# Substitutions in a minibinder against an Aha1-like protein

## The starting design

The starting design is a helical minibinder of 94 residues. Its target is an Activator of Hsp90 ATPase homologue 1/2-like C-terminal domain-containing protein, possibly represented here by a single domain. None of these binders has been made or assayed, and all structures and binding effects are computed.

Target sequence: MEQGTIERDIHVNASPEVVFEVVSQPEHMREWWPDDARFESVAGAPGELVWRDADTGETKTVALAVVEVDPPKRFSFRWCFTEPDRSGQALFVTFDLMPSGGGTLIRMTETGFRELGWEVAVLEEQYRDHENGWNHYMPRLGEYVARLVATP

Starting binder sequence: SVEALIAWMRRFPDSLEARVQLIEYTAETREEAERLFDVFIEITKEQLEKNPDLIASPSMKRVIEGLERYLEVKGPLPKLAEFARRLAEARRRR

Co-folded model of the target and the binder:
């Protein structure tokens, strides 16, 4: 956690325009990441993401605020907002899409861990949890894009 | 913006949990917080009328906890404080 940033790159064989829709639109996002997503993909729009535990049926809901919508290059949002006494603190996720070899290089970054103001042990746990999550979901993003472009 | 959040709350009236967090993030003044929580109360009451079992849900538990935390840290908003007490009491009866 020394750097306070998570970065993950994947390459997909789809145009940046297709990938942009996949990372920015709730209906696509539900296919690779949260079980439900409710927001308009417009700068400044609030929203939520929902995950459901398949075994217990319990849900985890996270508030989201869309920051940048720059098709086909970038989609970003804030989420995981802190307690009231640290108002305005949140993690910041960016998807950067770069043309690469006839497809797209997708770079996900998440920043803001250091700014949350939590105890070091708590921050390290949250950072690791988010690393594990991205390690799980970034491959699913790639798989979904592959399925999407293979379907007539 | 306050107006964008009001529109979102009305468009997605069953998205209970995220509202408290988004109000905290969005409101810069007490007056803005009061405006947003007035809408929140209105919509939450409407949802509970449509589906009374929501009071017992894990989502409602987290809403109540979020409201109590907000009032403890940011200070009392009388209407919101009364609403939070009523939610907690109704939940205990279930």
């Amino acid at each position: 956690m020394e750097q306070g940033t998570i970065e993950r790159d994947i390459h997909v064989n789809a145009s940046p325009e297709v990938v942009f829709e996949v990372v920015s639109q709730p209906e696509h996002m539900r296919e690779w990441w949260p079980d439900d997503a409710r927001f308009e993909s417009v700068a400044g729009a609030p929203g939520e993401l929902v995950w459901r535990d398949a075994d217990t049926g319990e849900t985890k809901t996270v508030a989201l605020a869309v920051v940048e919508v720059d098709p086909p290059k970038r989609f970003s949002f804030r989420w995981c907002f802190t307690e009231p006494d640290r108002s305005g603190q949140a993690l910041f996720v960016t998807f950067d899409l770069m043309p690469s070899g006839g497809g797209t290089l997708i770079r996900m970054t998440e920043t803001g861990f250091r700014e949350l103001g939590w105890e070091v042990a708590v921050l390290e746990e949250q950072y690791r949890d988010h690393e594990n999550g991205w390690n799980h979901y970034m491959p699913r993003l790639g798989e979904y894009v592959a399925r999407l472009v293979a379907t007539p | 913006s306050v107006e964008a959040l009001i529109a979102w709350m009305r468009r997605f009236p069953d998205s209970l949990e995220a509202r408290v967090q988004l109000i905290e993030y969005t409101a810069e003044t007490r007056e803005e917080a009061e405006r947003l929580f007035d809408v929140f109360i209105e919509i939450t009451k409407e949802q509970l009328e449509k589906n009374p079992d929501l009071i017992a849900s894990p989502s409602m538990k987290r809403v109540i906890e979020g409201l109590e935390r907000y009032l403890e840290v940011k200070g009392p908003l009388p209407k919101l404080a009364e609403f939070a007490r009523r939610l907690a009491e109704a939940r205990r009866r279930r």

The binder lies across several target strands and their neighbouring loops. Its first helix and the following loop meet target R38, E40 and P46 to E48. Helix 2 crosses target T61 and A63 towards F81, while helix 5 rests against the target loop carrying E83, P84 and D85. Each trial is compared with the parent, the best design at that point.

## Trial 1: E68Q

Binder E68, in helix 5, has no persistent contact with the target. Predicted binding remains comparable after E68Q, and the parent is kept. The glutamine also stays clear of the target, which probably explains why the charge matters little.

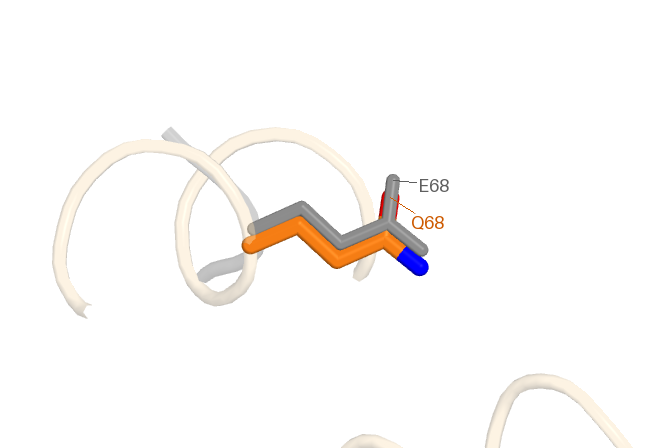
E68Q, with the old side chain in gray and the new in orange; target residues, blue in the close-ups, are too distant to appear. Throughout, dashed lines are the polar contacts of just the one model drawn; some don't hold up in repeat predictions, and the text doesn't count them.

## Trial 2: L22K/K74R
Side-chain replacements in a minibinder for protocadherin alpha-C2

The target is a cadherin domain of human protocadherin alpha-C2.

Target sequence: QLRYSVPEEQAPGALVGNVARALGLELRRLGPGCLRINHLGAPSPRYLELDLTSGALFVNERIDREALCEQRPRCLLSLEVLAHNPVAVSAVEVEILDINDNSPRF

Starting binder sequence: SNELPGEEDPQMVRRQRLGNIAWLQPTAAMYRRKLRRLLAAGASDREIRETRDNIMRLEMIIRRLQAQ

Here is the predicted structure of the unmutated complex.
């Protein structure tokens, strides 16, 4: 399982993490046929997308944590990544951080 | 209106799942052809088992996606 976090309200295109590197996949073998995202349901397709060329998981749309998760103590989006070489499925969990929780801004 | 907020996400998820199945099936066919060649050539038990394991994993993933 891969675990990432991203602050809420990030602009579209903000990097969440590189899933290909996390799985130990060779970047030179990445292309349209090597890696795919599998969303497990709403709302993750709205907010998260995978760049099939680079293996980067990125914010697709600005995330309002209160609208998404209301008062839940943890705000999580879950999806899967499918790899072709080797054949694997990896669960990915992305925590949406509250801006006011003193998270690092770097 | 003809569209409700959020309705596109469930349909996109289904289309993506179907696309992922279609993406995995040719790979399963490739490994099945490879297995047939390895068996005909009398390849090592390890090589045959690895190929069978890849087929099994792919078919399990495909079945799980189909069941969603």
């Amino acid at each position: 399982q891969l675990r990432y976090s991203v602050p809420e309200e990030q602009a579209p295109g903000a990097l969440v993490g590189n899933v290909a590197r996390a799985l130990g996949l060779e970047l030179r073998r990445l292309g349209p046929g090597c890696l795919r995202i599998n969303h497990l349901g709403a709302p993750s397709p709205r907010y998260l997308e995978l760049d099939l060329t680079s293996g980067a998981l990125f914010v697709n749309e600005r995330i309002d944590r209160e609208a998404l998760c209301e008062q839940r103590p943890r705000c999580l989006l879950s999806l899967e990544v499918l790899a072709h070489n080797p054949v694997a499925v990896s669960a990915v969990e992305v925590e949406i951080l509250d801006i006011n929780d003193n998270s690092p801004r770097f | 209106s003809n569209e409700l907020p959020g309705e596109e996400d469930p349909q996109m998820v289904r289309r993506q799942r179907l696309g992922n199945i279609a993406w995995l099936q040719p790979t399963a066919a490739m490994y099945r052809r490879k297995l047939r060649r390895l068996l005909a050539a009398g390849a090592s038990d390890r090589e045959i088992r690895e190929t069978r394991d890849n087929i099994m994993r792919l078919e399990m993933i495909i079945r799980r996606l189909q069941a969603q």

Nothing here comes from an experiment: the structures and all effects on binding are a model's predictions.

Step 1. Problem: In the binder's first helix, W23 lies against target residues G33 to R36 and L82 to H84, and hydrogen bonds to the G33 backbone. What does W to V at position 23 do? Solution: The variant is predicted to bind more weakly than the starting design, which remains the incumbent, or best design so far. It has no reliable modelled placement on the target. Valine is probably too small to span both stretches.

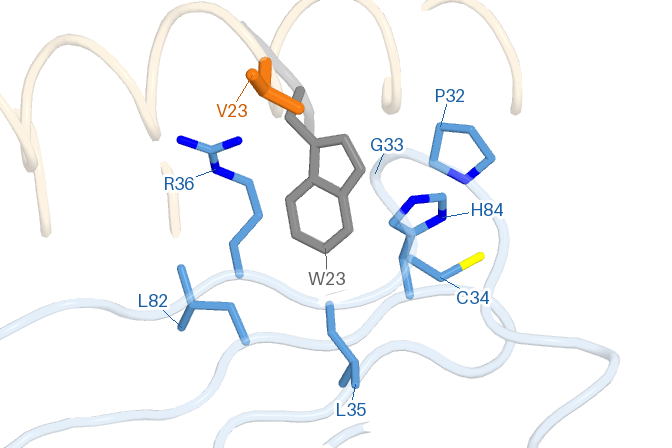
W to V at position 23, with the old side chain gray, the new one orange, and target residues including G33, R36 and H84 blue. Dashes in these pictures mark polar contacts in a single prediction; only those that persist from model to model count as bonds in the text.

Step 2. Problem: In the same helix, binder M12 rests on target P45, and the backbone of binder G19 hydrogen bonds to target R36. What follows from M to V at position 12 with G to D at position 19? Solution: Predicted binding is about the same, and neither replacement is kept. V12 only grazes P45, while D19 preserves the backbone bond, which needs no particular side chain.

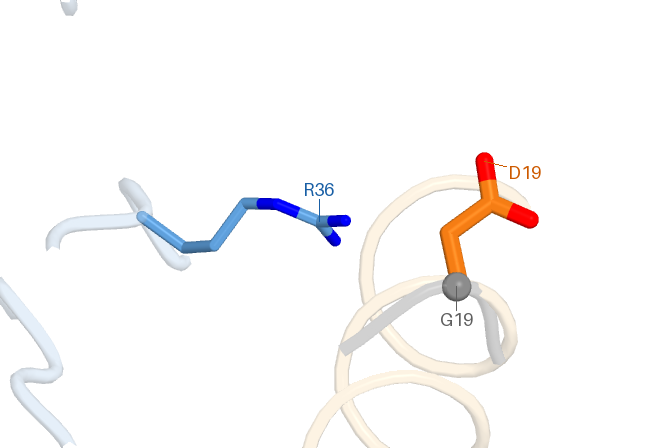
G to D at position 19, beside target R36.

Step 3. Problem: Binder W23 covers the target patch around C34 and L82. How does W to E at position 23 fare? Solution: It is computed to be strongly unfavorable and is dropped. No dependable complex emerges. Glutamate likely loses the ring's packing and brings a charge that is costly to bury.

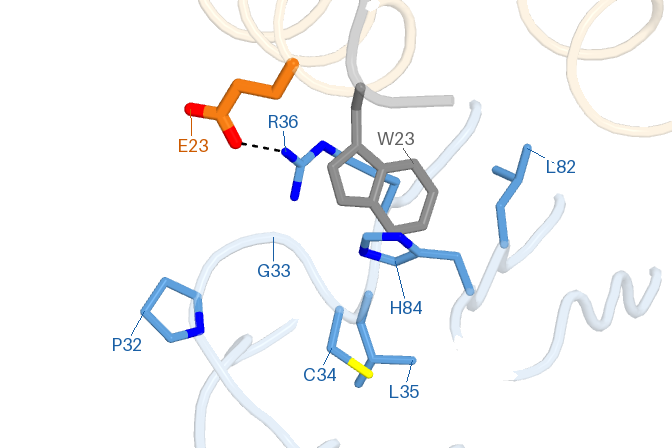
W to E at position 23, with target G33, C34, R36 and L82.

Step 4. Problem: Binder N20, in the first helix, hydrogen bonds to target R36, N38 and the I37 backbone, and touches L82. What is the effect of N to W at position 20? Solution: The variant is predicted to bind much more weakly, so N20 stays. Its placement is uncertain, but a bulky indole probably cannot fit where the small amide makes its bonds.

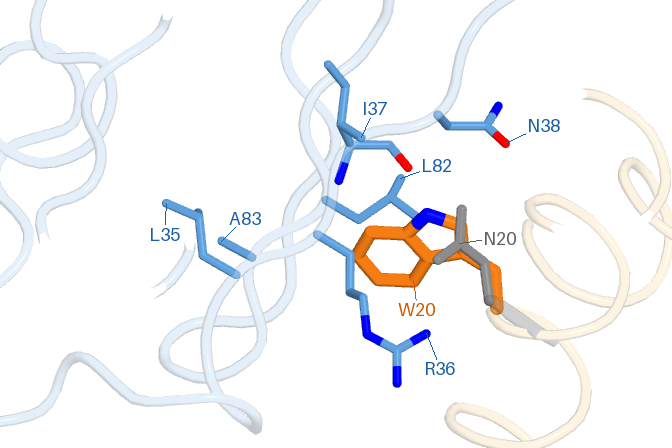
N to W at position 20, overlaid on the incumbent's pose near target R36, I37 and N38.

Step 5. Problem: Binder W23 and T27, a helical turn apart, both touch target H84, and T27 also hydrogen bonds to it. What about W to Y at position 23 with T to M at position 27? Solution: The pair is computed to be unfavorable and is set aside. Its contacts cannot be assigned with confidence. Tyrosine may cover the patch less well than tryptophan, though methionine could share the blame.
------------
EXERCISE GOAL:
The response should be the listing above, limited to the lines between the one holding "Side-chain replacements in" and the one holding "16, 4: 399982993490046929997308944590990544951080", inclusive, reproduced exactly.

YOUR SOLUTION:
Side-chain replacements in a minibinder for protocadherin alpha-C2

The target is a cadherin domain of human protocadherin alpha-C2.

Target sequence: QLRYSVPEEQAPGALVGNVARALGLELRRLGPGCLRINHLGAPSPRYLELDLTSGALFVNERIDREALCEQRPRCLLSLEVLAHNPVAVSAVEVEILDINDNSPRF

Starting binder sequence: SNELPGEEDPQMVRRQRLGNIAWLQPTAAMYRRKLRRLLAAGASDREIRETRDNIMRLEMIIRRLQAQ

Here is the predicted structure of the unmutated complex.
């Protein structure tokens, strides 16, 4: 399982993490046929997308944590990544951080 | 209106799942052809088992996606 976090309200295109590197996949073998995202349901397709060329998981749309998760103590989006070489499925969990929780801004 | 907020996400998820199945099936066919060649050539038990394991994993993933 891969675990990432991203602050809420990030602009579209903000990097969440590189899933290909996390799985130990060779970047030179990445292309349209090597890696795919599998969303497990709403709302993750709205907010998260995978760049099939680079293996980067990125914010697709600005995330309002209160609208998404209301008062839940943890705000999580879950999806899967499918790899072709080797054949694997990896669960990915992305925590949406509250801006006011003193998270690092770097 | 003809569209409700959020309705596109469930349909996109289904289309993506179907696309992922279609993406995995040719790979399963490739490994099945490879297995047939390895068996005909009398390849090592390890090589045959690895190929069978890849087929099994792919078919399990495909079945799980189909069941969603």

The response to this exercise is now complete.